Pablo sentía que el techo de su casa se desplomaba al ritmo de la «Obertura de Tannhäuser». Él, acérrimo seguidor de Verdi, llevaba ya demasiado tiempo soportando al Wagner del vecino.
Encaró los escalones que le separaban del piso de encima. A mitad de camino paró para controlar el resuello pero al llegar golpeó el timbre con todas sus fuerzas. Un hombre mayor abrió la puerta con una sonrisa. Pablo lo cogió de los hombros y lo zarandeó violentamente.

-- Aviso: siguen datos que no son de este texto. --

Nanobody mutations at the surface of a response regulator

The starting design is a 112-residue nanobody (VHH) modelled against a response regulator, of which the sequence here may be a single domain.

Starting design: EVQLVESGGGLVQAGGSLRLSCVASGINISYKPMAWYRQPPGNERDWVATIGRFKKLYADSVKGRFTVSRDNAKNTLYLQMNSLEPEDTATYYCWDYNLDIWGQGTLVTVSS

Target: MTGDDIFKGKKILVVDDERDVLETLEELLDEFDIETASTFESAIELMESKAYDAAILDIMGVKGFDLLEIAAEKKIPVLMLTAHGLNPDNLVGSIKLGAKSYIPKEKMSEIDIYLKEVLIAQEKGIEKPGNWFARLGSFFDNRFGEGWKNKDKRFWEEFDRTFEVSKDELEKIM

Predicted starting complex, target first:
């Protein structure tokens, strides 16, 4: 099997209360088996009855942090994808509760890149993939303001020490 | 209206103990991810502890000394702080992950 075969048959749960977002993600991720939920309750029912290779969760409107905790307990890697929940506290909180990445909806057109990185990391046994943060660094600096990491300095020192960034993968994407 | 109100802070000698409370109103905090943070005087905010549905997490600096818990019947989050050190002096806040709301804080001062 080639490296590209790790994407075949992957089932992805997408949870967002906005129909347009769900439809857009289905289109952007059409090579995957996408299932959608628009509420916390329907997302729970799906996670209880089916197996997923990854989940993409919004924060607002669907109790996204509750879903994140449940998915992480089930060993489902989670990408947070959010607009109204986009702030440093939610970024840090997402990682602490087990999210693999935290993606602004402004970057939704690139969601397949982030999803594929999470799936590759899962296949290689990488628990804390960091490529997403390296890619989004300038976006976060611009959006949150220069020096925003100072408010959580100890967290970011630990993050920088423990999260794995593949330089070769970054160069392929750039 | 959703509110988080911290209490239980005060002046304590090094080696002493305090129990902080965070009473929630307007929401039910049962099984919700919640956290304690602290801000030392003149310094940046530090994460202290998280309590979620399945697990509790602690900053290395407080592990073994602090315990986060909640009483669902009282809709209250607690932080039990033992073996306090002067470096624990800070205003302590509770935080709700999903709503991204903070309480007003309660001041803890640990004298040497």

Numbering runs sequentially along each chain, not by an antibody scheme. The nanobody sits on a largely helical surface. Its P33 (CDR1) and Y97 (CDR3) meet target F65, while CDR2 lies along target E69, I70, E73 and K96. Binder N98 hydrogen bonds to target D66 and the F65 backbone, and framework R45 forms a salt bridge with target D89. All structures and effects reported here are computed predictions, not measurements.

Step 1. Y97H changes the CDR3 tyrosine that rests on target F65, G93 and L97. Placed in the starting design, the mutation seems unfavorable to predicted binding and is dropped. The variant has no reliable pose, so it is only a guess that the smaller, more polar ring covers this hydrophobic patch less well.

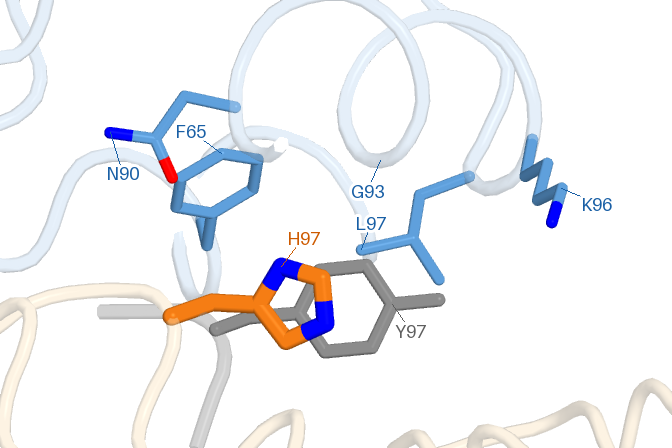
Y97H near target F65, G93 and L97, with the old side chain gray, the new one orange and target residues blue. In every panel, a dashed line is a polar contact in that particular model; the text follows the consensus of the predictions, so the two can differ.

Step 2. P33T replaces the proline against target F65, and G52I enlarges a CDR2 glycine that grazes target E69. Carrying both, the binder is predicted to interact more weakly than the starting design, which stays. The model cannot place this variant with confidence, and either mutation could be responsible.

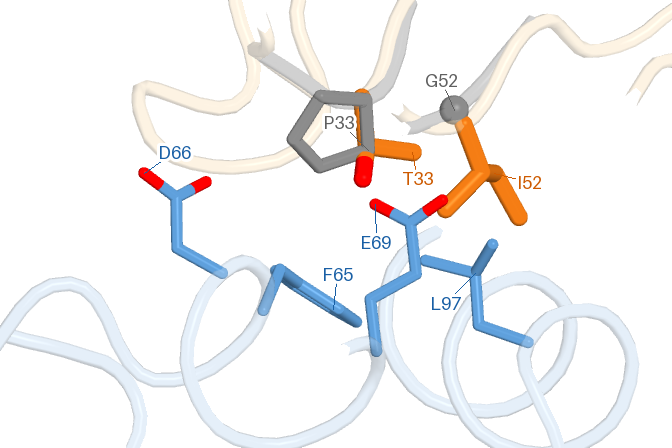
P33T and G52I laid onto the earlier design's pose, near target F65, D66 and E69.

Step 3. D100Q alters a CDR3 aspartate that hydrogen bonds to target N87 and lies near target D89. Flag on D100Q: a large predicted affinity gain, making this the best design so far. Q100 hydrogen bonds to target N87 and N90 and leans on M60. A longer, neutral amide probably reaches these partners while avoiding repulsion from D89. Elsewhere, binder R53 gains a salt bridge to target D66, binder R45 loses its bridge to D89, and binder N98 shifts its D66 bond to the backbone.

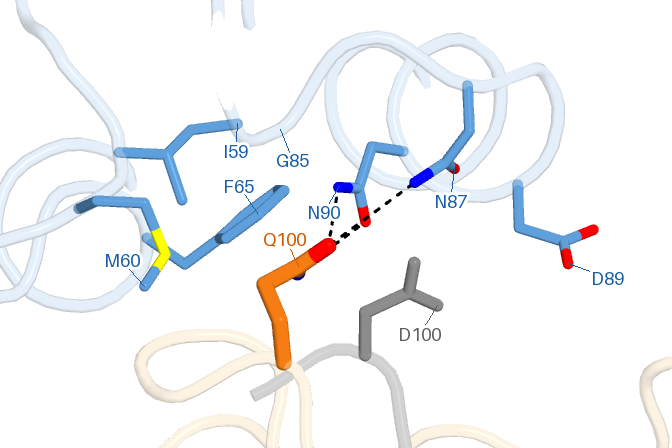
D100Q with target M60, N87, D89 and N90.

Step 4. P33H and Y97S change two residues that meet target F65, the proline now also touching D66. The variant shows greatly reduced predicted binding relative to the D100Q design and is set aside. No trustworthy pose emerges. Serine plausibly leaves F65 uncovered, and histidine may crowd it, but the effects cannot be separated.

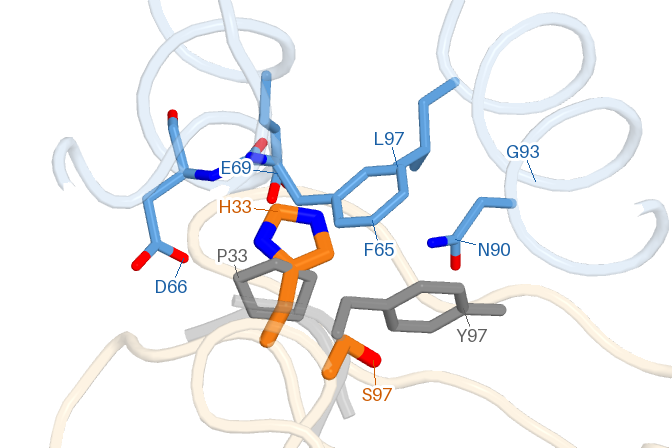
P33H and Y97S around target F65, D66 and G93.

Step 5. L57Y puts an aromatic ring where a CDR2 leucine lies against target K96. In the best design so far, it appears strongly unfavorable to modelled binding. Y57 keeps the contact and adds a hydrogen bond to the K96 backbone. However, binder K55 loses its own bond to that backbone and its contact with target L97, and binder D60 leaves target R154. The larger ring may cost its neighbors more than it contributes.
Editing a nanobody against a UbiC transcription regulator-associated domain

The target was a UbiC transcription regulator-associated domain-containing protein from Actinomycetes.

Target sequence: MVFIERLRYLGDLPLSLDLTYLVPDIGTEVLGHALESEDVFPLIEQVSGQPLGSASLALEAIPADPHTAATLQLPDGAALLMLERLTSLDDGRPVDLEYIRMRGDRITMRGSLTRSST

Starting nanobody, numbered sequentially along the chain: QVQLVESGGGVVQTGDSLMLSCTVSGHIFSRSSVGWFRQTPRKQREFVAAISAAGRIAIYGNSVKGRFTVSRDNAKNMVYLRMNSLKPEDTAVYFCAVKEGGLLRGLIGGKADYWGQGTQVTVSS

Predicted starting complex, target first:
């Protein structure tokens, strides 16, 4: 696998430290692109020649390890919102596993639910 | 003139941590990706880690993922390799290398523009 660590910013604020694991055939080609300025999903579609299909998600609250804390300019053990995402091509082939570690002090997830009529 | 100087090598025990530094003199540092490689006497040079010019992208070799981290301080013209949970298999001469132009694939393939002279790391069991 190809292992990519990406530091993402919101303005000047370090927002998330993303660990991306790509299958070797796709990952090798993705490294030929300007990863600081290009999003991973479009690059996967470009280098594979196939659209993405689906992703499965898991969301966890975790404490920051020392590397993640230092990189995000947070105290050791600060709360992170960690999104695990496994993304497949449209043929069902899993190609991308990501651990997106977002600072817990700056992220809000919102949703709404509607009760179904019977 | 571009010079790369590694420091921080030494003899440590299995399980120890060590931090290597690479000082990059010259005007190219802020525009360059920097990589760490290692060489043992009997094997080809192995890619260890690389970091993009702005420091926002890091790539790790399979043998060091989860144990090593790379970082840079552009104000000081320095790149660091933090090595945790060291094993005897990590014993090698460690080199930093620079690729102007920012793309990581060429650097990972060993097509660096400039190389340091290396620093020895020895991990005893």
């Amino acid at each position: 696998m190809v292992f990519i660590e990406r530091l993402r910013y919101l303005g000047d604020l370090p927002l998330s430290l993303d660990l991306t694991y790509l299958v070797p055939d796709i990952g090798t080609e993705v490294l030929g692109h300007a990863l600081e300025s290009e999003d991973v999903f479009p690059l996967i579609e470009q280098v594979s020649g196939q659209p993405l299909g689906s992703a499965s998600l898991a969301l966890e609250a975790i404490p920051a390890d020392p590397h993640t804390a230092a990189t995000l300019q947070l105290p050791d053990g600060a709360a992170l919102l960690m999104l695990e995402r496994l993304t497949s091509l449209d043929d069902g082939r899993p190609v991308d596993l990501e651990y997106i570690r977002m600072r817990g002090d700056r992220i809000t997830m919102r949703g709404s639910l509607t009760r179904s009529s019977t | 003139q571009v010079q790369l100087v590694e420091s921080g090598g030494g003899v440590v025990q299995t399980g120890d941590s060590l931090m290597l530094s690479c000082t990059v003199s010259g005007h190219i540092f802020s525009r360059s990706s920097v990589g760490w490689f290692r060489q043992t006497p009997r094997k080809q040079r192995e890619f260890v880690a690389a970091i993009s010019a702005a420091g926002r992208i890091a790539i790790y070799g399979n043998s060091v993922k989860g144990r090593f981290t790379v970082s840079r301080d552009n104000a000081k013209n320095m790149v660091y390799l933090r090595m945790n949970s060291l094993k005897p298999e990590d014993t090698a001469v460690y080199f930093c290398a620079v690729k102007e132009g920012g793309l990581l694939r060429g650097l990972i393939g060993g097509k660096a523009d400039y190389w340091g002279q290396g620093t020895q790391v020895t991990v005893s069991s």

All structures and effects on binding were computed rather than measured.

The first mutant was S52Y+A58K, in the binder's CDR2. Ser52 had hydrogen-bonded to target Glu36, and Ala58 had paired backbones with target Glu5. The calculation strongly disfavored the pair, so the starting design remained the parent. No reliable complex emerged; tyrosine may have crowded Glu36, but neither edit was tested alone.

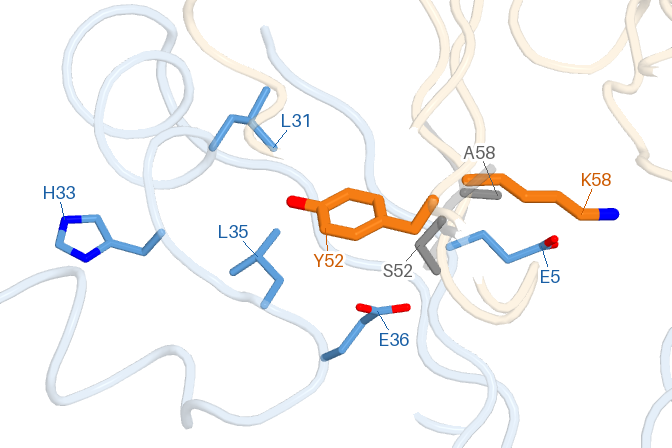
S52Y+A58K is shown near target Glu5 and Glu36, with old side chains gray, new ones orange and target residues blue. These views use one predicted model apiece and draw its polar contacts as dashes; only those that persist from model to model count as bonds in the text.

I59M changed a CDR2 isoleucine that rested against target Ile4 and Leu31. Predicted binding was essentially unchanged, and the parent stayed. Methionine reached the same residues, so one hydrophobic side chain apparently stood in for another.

El vecino, por pura sorpresa, se fue al suelo.
Asustado, Pablo se retiró escaleras abajo y salió a la calle. Aceleró el paso pero Wagner seguía doblegando sus tímpanos. La música comenzó a extraer recuerdos: las noches de ópera en vinilo, la pasión por Wagner, el amor en el tercer acto…
Violeta, la mujer de Pablo. Hoy hacía tres años de su muerte. Ya no podía escuchar a Wagner. Sintió que sus piernas eran de goma. Se dejó caer y cerró los ojos. En una pausa dramática de la obertura le pareció escuchar a Violeta. Sonrió. Le llamaba.